I’m a puker. Heavy headache, intoxication, hangover, or even a tough cough can set me to puking. The coughing causes a gag, and once the gag has started, it’s going to come out.
I just let it go, and I always feel much better. The problem is the broken blood vessels on the eyelids/forehead.
The couple of times I’ve tried to hold it back, it’s not gone well.
My mom gets migraines with severe nausea, and throws up anything she tries to consume (sip of water? Comes right back up… we have had her hospitalized just to get fluids in her a couple of times!) She also takes Imitrex, but it is available as an injectable with a needle that you never see; my mom can inject it directly into her thigh. It might be something to talk to you doctor about. It’s a tad expensive, and there is no generic currently available, though, so make sure your insurance covers it!
I have only puked 3 or 4 times in my memory, and after each time, I have immediately felt better.
I don’t have any kind of world record for not puking, but I HATE to puke. I will lay still with my teeth gritted for hours rather than letting it go. I got nauseated with the chemo, but I never puked. Probably would have felt better, but I just couldn’t convince myself.
Hee, yeah, there’s a reason my (much taller) brother finally decided that kissing his knees in the backseat and letting me have the front on long trips was preferable to the alternative.
Chiming in, puke-free since… uh, three weeks ago… (Goddamn nausea-flu-thing-from-hell, ruining my three-year streak.)
Anyway, my mistake was apparently drinking a glass of water. Although I have a terrible phobia of puking, when it’s only water coming up and no acid, it’s unpleasant but not terrible, and I certainly felt better afterward; unfortunately, throwing up water was a sign of, “Hey, you can’t keep any fluids in, off to the urgent care for you!” That happens to feel thoroughly miserable, mentally anyway.

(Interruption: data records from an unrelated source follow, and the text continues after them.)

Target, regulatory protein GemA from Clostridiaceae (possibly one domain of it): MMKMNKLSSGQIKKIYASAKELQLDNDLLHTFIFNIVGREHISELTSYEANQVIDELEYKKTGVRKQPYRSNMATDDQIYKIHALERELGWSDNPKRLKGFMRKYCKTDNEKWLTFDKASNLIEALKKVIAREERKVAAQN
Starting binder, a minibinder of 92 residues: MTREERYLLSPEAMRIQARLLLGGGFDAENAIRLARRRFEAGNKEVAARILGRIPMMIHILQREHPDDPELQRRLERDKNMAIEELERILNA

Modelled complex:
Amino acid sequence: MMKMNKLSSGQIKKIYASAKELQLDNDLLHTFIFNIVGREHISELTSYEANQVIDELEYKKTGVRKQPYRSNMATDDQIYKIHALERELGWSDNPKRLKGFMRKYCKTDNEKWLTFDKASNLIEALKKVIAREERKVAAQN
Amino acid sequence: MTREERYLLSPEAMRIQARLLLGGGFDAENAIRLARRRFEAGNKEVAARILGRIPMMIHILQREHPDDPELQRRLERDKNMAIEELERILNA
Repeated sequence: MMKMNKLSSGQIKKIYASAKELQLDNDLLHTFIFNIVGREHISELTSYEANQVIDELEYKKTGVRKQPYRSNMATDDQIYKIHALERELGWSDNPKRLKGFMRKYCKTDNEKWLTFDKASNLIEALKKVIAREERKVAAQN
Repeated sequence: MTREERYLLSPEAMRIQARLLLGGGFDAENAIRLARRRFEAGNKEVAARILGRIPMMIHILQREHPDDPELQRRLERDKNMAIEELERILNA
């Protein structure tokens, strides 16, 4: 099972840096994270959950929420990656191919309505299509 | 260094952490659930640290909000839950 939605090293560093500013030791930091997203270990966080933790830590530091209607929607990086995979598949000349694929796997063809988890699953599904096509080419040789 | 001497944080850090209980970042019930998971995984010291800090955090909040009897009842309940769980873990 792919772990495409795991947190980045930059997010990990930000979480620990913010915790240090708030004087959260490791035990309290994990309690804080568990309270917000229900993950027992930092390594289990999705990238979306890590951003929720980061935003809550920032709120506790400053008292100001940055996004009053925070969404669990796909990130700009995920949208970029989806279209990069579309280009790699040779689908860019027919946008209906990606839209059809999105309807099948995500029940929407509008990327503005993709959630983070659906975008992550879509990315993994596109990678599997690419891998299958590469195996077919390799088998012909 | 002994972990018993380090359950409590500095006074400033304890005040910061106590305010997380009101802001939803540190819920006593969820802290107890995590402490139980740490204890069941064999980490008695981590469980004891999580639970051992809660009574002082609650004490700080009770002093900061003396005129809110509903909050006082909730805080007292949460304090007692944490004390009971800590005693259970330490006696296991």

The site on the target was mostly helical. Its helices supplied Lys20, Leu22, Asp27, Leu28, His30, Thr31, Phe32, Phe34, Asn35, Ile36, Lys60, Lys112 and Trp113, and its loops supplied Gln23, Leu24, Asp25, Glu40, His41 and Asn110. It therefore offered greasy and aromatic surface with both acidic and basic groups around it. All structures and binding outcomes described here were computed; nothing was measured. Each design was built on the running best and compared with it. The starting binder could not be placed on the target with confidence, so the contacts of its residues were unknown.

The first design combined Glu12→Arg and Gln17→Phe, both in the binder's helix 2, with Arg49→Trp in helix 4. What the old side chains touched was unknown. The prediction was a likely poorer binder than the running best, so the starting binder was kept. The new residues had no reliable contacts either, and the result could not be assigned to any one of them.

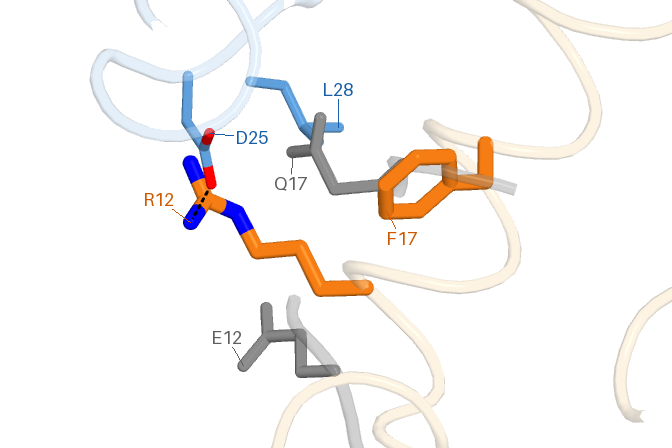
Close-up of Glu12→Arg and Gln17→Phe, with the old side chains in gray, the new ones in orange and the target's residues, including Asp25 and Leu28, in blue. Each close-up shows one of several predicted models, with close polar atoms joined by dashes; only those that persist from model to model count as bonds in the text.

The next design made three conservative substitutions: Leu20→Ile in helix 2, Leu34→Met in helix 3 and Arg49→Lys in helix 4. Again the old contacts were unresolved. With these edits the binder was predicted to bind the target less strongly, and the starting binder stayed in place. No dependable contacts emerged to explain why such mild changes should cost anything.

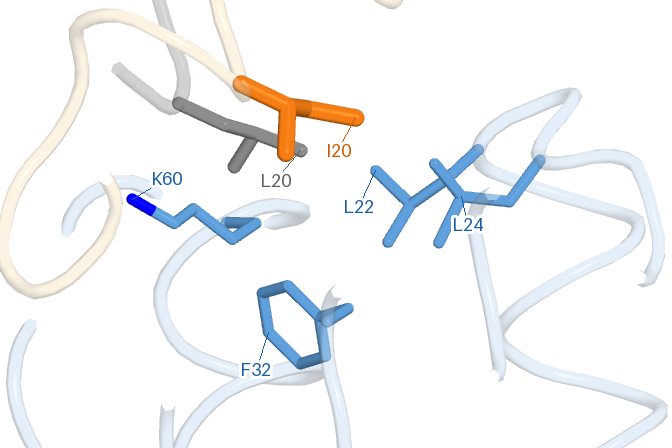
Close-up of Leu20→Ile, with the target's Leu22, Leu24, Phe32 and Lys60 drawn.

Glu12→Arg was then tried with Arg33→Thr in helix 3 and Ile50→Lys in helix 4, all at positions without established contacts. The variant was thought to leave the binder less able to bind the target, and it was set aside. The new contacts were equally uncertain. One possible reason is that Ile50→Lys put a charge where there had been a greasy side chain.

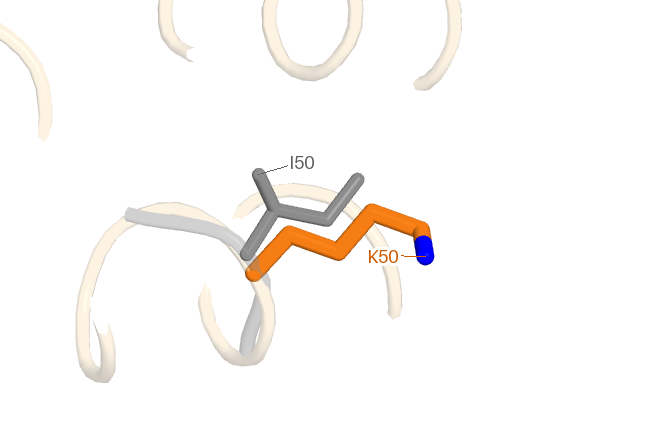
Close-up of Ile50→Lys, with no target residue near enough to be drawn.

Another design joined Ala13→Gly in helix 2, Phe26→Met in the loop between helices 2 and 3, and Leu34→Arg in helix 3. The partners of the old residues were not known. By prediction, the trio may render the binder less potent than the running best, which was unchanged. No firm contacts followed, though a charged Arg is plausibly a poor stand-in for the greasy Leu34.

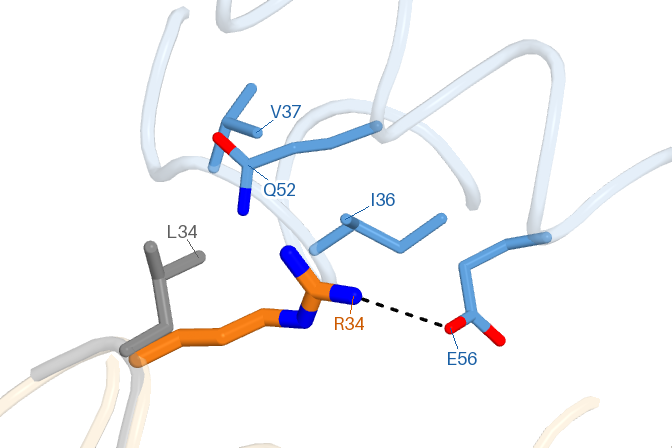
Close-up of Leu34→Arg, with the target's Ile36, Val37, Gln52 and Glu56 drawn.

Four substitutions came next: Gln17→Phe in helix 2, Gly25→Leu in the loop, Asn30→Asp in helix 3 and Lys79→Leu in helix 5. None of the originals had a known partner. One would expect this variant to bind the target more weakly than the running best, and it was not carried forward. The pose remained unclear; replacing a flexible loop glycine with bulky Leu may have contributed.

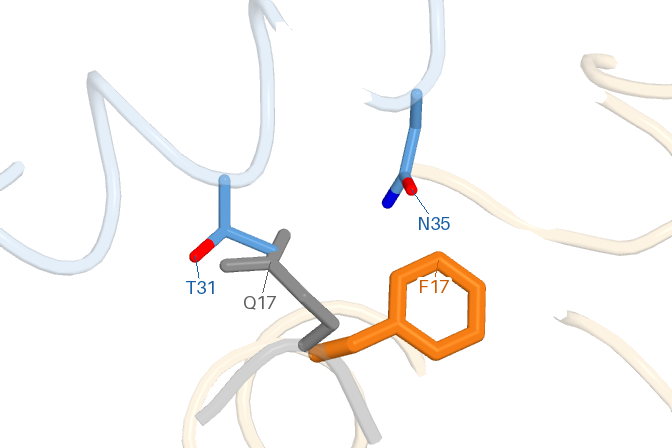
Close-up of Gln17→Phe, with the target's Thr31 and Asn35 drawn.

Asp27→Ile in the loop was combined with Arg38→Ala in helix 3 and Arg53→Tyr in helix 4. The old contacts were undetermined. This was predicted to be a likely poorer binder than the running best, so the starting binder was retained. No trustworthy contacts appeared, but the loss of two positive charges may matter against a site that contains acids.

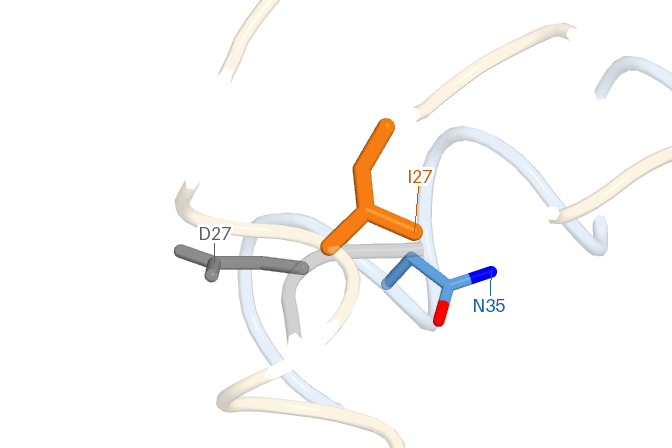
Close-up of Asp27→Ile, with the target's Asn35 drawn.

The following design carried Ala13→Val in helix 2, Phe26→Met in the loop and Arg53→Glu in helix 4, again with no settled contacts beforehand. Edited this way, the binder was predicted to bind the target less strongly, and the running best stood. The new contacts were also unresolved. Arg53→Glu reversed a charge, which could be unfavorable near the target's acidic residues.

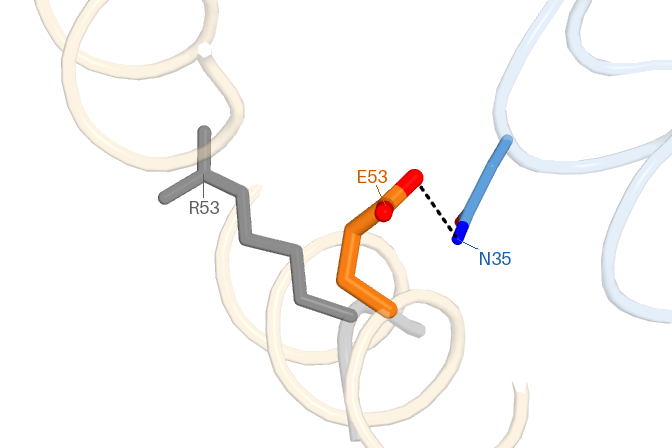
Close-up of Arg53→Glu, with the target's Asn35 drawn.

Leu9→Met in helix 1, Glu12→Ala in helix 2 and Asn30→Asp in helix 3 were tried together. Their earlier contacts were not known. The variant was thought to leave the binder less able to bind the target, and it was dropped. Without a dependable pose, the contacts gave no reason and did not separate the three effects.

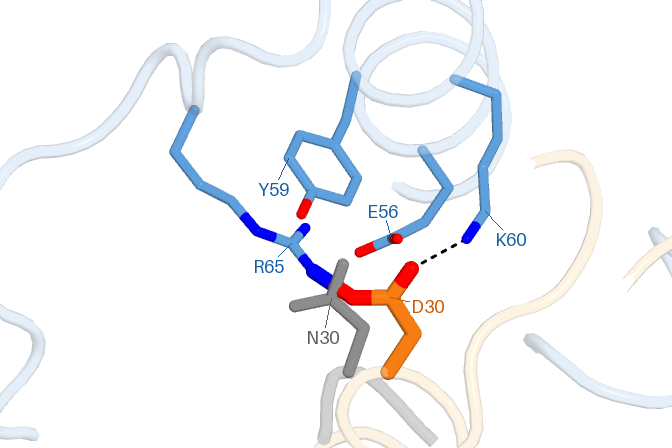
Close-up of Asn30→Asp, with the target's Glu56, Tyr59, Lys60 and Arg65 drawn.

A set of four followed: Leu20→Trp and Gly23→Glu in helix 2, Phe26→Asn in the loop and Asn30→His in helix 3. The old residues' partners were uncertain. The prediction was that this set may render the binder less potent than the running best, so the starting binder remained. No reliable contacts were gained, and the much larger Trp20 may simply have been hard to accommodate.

A nursing instructor, when asked about inducing vomiting in a patient, quoted her saintly old grandmother" “Honey, there’s more room out than in.” (With the usual warning about when not to induce vomiting.)
Of course, besides the obvious removal of potentially toxic fluid from the patient’s system, at least some immediate symptoms can be resolved by emesis.
I puke whenever I get the chance, and if it is convenient. Usually sucks, and burns like hell, but I usually feel better within five minutes.
Trying to hold it in is usually an exercise in futility; it only delays the inevitable.
Fortunately I don’t get sick often.
Hate throwing up, and I will keep my teeth clenched tight for hours, as many as it takes, until the feeling goes away. This has worked for me most of the time. The exceptions have been either drug-related, childbirth-related (too much going on to concentrate on not-hurling while giving birth), and the time I was doing fine until my husband got up to use the bathroom and made the waterbed sway. At that point I knew I was lost, but–he was in the bathroom upstairs. I knew I couldn’t make it to the downstairs bathroom so I waited until I heard the flush and the click of the door, then I bounded up. And surprised the dog, who also bounded up. And I tripped over the dog.
The result of this was that I had to give the dog (who did not like baths) a bath at 3 a.m. when I wasn’t feeling all that good–although I do have to admit, I felt a bit better than before. And the dog never slept on my side of the bed again.